Во время ходьбы слышится беспрерывное хрустение скрытых под снегом трупов, которые топчут ногами лошади или давят колеса повозок. К этому шуму примешиваются взрывы фургонов, которые мы принуждены взрывать за невозможностью тащить их за собой и не желая оставлять их неприятелю. Еще более ужасный шум пугает нас на каждом шагу: это крики несчастных, которые, выбившись из сил, падают на снег с жалобными воплями, тщетно борясь с самой ужасной агонией.
(Франсуа)
***
В Орше было объявлено при барабанном бое и музыке, какой дорогой должен двигаться каждый корпус – одни должны были идти на Витебск, другие на Вильно; но все избрали одно направление – на Вильно.
Здесь моя обувь дошла до такого состояния, что у нее отвалились даже и подошвы. Я старался обвязать ноги тряпками. Наконец, я узнал, что в одном магазине раздают обувь, но когда я туда пришел, было все уже роздано, – как всегда, меня и здесь постигла неудача.
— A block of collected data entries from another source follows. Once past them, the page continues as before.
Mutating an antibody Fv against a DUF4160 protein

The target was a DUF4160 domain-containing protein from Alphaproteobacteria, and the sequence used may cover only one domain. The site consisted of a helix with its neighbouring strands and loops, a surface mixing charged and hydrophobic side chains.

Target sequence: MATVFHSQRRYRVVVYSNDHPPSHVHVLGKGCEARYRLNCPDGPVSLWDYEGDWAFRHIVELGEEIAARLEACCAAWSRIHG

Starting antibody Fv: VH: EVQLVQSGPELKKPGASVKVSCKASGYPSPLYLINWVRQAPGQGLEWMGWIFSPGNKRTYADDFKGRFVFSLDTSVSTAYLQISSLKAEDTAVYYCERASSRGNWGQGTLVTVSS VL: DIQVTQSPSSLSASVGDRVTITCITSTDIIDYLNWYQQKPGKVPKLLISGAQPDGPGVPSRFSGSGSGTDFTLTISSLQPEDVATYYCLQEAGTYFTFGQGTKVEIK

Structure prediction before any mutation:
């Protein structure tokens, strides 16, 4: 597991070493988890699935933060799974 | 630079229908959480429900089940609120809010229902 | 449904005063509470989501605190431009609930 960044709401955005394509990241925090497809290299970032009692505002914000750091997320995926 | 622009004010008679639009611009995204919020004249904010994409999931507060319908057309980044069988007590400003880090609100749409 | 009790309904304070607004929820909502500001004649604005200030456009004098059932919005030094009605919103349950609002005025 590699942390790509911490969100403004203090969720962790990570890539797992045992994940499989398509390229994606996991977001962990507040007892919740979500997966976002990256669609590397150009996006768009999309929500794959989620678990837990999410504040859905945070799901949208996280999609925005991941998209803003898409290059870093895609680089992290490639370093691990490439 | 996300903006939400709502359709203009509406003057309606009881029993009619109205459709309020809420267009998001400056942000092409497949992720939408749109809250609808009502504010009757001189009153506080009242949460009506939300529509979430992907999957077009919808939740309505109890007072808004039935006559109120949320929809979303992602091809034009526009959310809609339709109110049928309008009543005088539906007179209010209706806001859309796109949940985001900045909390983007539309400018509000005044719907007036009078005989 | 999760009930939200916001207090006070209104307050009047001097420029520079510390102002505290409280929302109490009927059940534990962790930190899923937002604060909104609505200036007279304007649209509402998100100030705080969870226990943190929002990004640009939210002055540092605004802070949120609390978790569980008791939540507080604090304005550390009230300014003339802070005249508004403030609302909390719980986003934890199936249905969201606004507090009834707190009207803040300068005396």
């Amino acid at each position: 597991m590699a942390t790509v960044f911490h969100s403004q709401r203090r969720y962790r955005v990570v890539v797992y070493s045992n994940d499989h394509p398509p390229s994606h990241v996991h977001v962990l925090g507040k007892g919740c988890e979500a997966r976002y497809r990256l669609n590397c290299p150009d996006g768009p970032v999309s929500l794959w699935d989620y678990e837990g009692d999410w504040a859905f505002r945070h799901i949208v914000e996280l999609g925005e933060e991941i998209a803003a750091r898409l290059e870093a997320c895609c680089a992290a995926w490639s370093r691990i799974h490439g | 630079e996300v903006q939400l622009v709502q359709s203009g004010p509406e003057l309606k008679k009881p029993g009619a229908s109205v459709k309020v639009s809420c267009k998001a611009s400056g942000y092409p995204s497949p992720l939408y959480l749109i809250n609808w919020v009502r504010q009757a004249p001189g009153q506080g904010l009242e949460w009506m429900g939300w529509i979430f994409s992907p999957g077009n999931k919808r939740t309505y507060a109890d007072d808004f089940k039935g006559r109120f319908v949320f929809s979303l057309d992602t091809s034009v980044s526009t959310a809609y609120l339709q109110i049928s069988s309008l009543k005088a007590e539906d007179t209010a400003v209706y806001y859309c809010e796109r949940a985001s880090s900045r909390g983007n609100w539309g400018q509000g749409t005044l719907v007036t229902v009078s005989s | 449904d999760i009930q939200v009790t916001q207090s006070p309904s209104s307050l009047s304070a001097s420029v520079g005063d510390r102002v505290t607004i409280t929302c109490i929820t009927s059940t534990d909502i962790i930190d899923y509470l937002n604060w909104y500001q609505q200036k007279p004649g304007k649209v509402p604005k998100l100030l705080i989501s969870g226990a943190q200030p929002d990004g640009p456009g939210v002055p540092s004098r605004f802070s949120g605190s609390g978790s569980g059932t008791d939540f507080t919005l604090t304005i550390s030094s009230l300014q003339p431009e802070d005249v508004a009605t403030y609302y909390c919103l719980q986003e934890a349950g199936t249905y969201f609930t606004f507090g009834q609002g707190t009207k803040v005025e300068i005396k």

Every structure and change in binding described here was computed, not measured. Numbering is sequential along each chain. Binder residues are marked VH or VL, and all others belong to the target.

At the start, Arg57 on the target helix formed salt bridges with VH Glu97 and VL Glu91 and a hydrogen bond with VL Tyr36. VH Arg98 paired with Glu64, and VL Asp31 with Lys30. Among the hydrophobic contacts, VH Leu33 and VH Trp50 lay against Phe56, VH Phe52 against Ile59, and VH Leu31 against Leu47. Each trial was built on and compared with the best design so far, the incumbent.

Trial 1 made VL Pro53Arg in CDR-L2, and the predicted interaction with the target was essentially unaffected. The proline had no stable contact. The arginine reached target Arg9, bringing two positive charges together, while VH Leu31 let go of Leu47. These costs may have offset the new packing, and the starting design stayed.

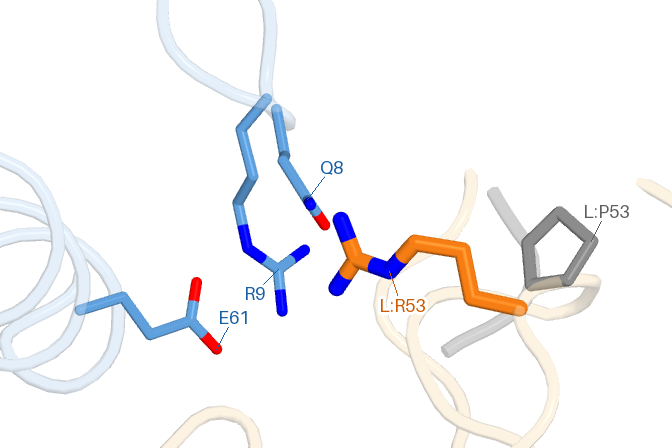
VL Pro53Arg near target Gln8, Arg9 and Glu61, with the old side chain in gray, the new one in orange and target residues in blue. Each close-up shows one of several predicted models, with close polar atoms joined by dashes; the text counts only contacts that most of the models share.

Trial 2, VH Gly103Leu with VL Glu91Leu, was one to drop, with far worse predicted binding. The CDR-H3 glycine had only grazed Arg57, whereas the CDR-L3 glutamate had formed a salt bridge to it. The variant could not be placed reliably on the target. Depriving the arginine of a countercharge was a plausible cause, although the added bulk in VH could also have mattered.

К счастью, погода сделалась немного мягче; я шел совершенно обессиленный, не имея никакой другой пищи, кроме палой конины, без соответствующей обуви; одежда моя была в таком печальном состоянии, что я чувствовал каждое дуновение ветерка. В таком ужасном физическом и моральном состоянии я ежедневно отставал от общего движения; часто случалось, когда я среди ночи мечтал найти спокойный бивак, – арьергард армии, с маршалом Неем во главе, увлекал меня вперед. Тогда я это считал за несчастье, теперь же вижу, что это было единственным для меня спасением, потому что, оставшись до утра на одном месте, может быть, я, как многие другие, уже больше не смог бы встать. Иногда случалось встречаться с товарищами. Обещали друг другу держаться вместе, но благодаря громадной толпе, двигавшейся в беспорядке по дороге, снова терялись и больше уже никогда не встречались. Впрочем, было необходимо снова к кому-нибудь присоединяться, так как, идя отдельно, надо было постоянно опасаться быть ограбленным и раздетым, если только имелись на теле более или менее приличные лохмотья; к тому же при совместном путешествии удавалось то одному, то другому раздобыть съестных припасов, которыми делились с товарищами. Раз вечером, бродя около бивака, я увидал группу французов, лежащих около огня, в котором стоял большой горшок. Когда я, наконец, после долгих наблюдений убедился, что тот, кто стерег варево, задремал, – то бросился к горшку, схватил его и поспешил к товарищам, которые были бесконечно рады, завидев меня. Там оказался почти уже сварившийся горох, который мы сейчас же и уничтожили с громадным аппетитом.
Таким же способом раздобыл я в другой раз котелок с прекрасным кофе, который варился неподалеку от бивака императора и, по всей вероятности, был приготовлен для него самого или для кого-нибудь из его генералов. И этот кофе, хотя мы и проглотили его без хлеба и сахара, очень подкрепил наши силы.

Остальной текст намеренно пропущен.